UCLA and the Taser Incident – We Tase in the Stacks Now

I don’t go to UCLA, but because I live in LA this incident hits close enough to home to draw some reflection and criticism from where I stand.  If you’re not sure what I am talking about Slashdot has a succinct explanation based on the article in the Daily Brun.  This action has brought national criticism, and as well as a student uproar.

People are feeling less safe rather than more, a common thing in the States these days. One student at UCLA reported, “As students we feel our safety is endangered, and we do not feel safe on campus,” said Sabiha Ameen, president of the Muslim Students Association.

You can see the camera-phone video posted to youtube here, but be forewarned even though you can’t see much the screaming is disturbing.

Boing Boing posted at least two articles about it, one stating threats that the cops made to on-lookers, and the second claims that the officer who did the tasing has a record of brutality.

Some musings on this situation:

1. There is no reason why a student who is not putting up a fight should get tasered, ever.  Why on earth are the police patrolling the stacks anyway?  Whatever happened to librarians dealing with issues that involve the library?  Or is asking for students ID’s that dangerous of a job?  How long before post security starts checking out books?  And if we’re going to be okay this kind of policing activity then there needs to be a limit put on those using force so they don’t get carried away as exemplified in this instance.

As it states on the Daily Brun,

The policy does not specify how many times a Taser can be used on a subject or for how long the Taser can be held to the subject’s body, and it is in the officer’s hands to determine whether the use of pain compliance is necessary in a given situation.

2. When do we stand in the gap, and try to stop brutality, using our bodies as shields for others?  In the video there are a lot of students standing around not helping this guy out. Are we Americans that apathetic?  And though I wasn’t there and don’t know what went through their minds, it’s worth asking myself what I would have done, and would I have been willing to stand in the gap?  I am not sure, but I know that I hope I do help someone in a situation like that.
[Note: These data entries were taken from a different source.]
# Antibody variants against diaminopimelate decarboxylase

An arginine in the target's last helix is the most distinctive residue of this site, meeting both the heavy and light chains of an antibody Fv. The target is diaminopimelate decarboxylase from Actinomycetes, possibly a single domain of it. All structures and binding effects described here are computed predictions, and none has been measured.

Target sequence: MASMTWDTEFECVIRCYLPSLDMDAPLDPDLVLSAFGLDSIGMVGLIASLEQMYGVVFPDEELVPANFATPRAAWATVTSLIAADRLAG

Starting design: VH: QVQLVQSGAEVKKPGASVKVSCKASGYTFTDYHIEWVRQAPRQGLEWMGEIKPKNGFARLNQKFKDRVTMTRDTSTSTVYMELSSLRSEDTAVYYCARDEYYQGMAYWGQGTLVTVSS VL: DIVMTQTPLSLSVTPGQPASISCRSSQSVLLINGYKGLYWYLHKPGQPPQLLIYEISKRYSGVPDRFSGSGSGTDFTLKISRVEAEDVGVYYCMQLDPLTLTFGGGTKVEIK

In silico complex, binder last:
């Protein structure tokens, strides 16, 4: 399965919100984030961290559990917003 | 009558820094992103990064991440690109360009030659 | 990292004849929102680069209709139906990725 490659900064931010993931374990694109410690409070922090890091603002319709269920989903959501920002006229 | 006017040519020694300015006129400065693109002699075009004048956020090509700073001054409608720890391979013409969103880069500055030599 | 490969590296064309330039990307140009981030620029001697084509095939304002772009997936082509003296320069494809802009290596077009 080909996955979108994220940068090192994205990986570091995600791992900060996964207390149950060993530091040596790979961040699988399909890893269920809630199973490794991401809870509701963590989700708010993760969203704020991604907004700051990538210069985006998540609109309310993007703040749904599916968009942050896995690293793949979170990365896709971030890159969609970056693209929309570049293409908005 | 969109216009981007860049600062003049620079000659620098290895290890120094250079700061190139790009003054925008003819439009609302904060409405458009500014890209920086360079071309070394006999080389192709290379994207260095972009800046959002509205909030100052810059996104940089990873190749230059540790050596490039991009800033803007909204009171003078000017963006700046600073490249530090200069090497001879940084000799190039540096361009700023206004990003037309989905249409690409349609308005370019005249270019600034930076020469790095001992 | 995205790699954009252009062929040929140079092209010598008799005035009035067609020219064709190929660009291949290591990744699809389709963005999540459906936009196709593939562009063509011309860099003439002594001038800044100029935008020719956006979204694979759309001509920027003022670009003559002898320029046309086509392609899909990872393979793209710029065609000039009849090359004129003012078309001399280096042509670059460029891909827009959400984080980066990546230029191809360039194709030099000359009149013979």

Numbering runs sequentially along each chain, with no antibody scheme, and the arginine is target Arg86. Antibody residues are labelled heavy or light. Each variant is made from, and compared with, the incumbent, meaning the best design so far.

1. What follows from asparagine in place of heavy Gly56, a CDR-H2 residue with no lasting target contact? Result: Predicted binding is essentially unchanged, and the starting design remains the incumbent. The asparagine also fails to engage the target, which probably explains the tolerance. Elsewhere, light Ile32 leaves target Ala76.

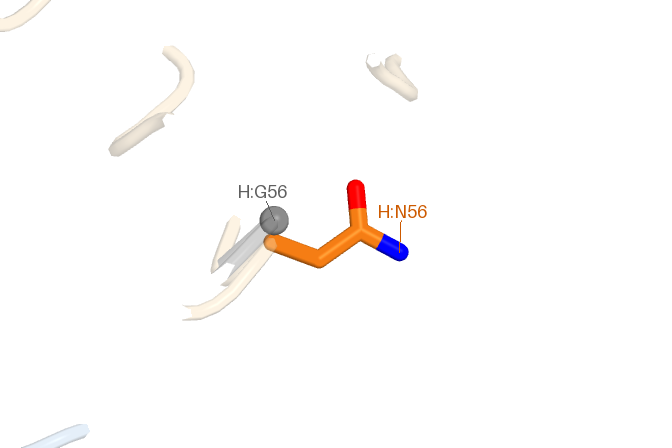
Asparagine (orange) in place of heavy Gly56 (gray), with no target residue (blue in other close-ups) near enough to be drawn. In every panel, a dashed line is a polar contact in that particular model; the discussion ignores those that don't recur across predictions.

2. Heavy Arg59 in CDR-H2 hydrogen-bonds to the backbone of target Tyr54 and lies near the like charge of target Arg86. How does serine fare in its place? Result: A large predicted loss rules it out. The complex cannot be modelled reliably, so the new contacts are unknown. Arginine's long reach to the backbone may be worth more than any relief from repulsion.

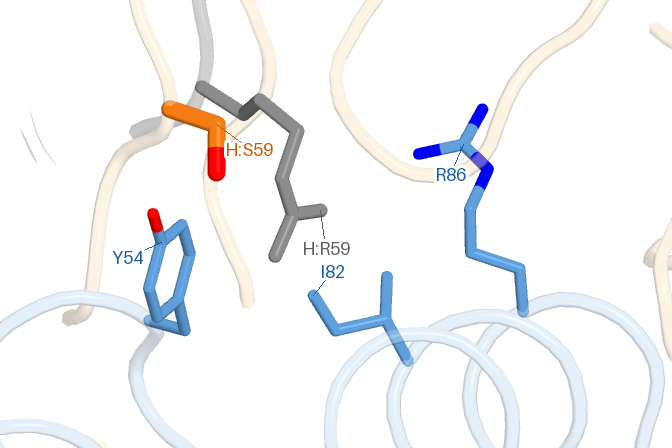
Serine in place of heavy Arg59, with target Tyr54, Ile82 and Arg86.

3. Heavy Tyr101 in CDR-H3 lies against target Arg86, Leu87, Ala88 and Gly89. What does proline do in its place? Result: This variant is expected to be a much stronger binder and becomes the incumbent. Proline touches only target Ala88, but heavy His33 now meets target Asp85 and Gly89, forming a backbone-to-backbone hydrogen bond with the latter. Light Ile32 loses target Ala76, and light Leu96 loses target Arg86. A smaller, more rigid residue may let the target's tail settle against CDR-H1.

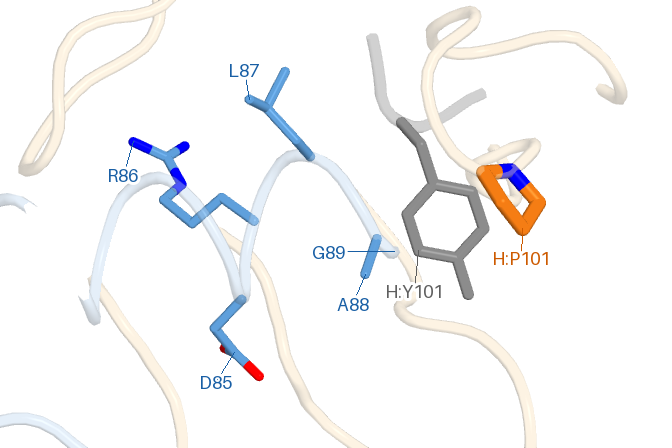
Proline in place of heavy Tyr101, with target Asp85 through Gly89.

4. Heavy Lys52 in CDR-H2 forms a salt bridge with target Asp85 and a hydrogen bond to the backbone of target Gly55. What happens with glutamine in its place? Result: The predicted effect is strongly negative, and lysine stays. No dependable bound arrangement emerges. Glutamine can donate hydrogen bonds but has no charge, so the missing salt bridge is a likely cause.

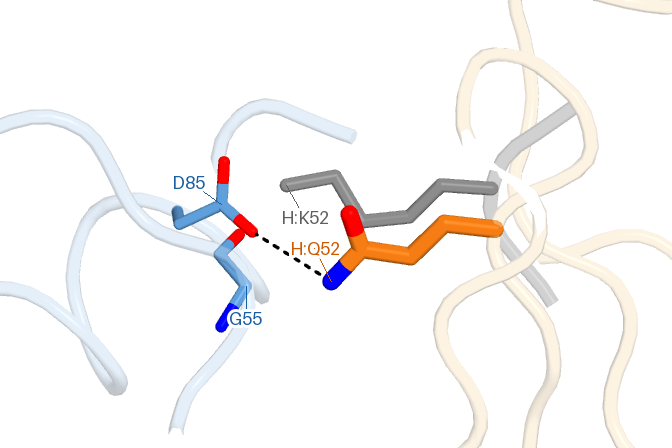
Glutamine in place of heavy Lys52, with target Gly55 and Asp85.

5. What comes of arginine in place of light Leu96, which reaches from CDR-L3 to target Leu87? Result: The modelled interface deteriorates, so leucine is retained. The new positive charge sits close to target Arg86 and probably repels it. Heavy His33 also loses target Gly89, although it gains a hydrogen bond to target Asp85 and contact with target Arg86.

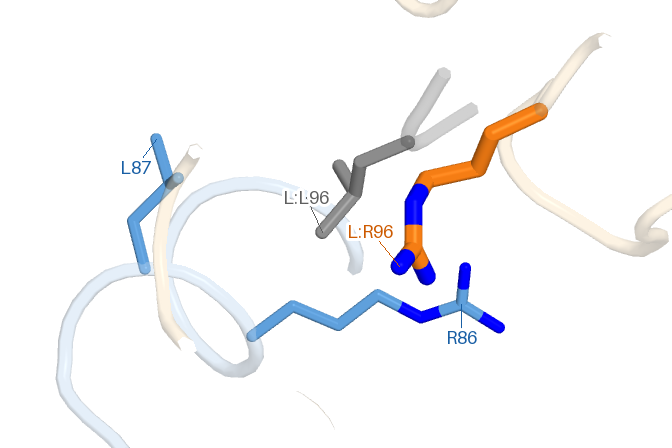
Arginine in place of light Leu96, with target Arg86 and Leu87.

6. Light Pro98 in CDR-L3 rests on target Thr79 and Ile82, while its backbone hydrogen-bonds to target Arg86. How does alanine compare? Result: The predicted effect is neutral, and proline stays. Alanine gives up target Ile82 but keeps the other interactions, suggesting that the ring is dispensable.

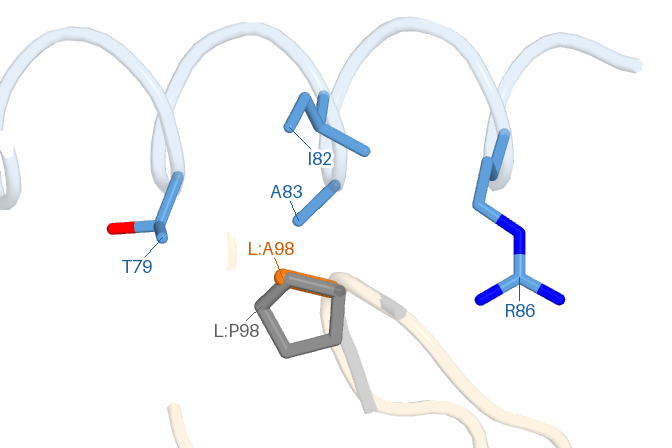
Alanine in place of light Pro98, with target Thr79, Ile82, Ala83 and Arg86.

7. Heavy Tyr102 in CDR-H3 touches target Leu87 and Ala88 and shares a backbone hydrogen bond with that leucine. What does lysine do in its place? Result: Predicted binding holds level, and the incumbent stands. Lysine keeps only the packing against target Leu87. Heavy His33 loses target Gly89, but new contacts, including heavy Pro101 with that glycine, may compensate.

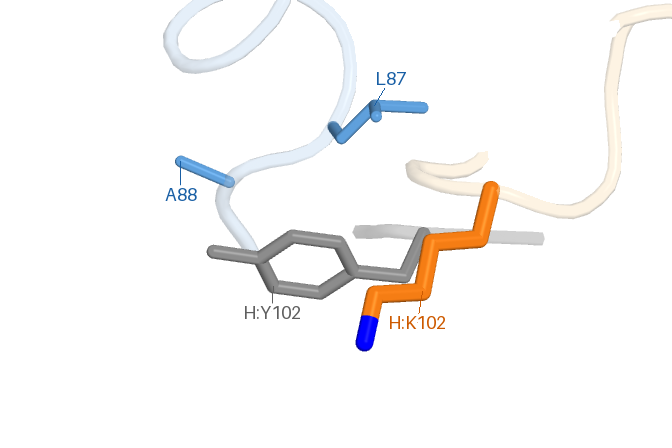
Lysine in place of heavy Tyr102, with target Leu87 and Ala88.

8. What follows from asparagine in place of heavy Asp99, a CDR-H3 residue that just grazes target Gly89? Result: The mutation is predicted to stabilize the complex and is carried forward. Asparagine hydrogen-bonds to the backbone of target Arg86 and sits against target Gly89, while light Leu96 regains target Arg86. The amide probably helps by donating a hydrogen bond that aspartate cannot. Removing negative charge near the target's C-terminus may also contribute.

At the Center for a Stateless Society the author argues for disarming the police in an instance like this, while I think people can be even more effective by using non-violence as a way of breaking up an instance like this, the commentator makes some good points.

3. In what ways have our policies enslaved us?  Not just in our businesses and in our schools, but in our nation as well?  Jesus said that the Sabbath was made for people, not the other way around, and when the he saw the Sabbath used to enslaved and dehumanize others he denounced it.  It’s the church’s responsibility to denounce this kind of violence.
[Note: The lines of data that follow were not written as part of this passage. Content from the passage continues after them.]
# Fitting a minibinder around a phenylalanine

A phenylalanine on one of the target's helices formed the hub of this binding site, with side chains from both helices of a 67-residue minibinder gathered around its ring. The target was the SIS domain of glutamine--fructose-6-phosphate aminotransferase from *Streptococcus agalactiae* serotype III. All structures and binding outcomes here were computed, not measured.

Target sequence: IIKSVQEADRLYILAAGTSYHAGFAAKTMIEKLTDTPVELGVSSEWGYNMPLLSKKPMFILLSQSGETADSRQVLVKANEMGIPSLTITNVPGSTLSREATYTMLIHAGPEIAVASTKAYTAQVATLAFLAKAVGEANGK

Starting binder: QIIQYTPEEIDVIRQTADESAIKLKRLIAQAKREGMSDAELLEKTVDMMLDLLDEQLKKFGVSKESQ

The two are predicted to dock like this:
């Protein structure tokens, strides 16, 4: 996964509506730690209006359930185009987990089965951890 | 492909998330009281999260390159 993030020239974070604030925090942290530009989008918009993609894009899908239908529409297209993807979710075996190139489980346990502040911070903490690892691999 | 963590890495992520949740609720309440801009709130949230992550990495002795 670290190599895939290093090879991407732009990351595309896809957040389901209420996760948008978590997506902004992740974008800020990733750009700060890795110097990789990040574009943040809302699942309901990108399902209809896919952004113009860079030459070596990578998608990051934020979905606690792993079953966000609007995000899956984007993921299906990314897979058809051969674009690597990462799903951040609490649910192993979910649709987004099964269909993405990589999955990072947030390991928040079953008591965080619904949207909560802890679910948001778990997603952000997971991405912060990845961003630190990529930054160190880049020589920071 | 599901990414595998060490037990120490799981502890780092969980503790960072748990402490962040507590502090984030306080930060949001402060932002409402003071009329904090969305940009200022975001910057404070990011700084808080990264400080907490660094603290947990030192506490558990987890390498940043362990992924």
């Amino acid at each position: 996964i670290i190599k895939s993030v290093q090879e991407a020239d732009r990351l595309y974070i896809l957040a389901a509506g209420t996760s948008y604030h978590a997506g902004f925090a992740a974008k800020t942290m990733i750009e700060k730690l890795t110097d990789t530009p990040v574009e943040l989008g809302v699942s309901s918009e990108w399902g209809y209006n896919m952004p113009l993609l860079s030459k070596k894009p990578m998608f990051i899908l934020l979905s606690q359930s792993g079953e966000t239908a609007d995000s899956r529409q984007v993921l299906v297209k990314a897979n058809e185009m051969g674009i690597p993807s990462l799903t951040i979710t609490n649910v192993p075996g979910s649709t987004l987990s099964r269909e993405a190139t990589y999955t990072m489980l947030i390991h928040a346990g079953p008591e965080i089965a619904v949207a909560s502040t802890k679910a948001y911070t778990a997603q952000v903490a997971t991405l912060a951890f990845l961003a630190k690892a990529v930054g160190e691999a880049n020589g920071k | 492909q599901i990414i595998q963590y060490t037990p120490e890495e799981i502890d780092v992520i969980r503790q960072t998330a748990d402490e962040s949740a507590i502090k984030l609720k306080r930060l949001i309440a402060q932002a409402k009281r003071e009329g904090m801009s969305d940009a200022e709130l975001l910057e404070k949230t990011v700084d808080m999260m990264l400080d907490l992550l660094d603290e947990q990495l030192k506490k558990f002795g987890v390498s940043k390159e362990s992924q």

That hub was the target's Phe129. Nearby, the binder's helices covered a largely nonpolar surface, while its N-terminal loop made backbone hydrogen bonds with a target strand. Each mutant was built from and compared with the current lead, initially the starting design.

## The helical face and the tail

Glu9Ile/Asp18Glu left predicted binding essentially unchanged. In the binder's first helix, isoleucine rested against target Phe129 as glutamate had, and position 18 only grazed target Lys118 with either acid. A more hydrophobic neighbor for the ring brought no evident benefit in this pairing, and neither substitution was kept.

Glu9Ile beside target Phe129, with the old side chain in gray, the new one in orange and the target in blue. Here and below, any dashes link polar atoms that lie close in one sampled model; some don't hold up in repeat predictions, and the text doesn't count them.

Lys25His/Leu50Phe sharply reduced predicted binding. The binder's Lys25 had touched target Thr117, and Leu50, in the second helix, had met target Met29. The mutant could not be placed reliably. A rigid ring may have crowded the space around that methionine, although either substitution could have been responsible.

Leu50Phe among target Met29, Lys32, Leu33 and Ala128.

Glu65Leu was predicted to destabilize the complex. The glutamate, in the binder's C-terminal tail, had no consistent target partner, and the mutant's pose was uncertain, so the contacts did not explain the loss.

4. Racial Profiling is still an issue, and we have to be sensitive especially during this time of heightened awareness because of the war.  Whether the student was being singled out or not isn’t the base issue, we have created the kind of culture where our minority people in this country are often times put on the defensive and this isn’t the way it should be.   I wonder if and how the school will try to reconcile with this student?  Or if it will be more concerned with protecting it’s own image? Unfortunately, saving face is an important American value these days.
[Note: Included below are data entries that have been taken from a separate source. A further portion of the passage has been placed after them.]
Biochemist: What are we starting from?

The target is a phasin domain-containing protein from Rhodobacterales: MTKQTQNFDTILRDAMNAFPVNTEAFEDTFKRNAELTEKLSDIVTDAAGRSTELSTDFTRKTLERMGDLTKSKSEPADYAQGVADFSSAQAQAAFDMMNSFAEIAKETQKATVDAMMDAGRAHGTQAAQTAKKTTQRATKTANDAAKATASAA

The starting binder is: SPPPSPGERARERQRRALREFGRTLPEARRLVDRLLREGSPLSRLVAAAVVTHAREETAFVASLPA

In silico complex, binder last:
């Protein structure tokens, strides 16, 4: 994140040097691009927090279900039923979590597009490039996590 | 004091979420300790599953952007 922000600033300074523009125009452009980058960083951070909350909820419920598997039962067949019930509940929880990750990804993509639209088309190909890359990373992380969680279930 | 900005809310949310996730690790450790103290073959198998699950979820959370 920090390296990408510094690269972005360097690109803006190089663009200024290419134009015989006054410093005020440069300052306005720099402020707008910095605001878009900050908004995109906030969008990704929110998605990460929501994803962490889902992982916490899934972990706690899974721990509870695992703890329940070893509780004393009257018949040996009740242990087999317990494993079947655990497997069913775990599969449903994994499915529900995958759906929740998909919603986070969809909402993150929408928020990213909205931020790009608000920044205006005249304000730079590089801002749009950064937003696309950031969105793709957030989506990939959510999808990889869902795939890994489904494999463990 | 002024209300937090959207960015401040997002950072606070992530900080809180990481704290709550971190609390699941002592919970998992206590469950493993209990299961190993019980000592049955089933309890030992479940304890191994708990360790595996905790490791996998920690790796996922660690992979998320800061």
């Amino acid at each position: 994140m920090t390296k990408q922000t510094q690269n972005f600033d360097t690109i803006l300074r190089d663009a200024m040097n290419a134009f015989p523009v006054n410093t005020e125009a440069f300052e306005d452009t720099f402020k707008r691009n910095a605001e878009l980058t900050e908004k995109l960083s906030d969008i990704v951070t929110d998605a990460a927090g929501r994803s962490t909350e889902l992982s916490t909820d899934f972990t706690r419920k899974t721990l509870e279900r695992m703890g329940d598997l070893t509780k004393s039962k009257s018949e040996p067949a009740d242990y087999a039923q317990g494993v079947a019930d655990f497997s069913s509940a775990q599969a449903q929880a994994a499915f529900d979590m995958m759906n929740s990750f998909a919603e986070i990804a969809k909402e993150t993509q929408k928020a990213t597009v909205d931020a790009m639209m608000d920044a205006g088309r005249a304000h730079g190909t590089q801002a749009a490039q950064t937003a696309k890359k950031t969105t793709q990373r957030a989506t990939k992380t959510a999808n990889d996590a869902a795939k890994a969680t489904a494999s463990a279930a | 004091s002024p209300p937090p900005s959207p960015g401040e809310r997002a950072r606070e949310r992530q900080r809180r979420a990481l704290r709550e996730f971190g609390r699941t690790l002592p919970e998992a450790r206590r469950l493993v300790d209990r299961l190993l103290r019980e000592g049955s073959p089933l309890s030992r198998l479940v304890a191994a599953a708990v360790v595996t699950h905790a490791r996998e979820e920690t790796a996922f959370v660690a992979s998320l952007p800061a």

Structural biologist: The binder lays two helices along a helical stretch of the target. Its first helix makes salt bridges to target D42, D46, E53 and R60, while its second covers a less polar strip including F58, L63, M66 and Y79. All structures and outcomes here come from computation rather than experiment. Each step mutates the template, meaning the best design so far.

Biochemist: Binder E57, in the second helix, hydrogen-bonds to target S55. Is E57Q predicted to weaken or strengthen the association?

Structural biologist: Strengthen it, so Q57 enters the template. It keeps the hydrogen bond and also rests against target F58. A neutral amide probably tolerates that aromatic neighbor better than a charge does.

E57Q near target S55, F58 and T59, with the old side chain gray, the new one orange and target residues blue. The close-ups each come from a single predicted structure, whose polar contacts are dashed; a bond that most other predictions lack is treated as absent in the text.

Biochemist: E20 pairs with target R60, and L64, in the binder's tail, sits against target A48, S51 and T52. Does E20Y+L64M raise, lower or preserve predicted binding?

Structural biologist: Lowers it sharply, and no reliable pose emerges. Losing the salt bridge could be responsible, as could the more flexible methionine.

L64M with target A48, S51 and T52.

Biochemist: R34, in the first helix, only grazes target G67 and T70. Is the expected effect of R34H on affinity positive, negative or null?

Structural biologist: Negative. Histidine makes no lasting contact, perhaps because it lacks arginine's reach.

5.  Christians are called to stand up for and look out for those outside the status quo.  I think God’s call to love aliens and strangers in the Bible (and Jesus’ very practice of doing it in the NT)  fits well with this situation. But it also challenges our racism more broadly speaking and racism exemplified in our public schools, the way many of our cities run, some of our feelings about immigration and our raised suspicions of those who are Muslim and/or from the Middle East.  Priority for the oppressed is how we Quakers have always read the Bible and for this I find myself continually praying and rooting for the underdog.  We need less excuses why we’re not being “racist” and more examples of us actually expressing love and reconcilation to those who are different than us.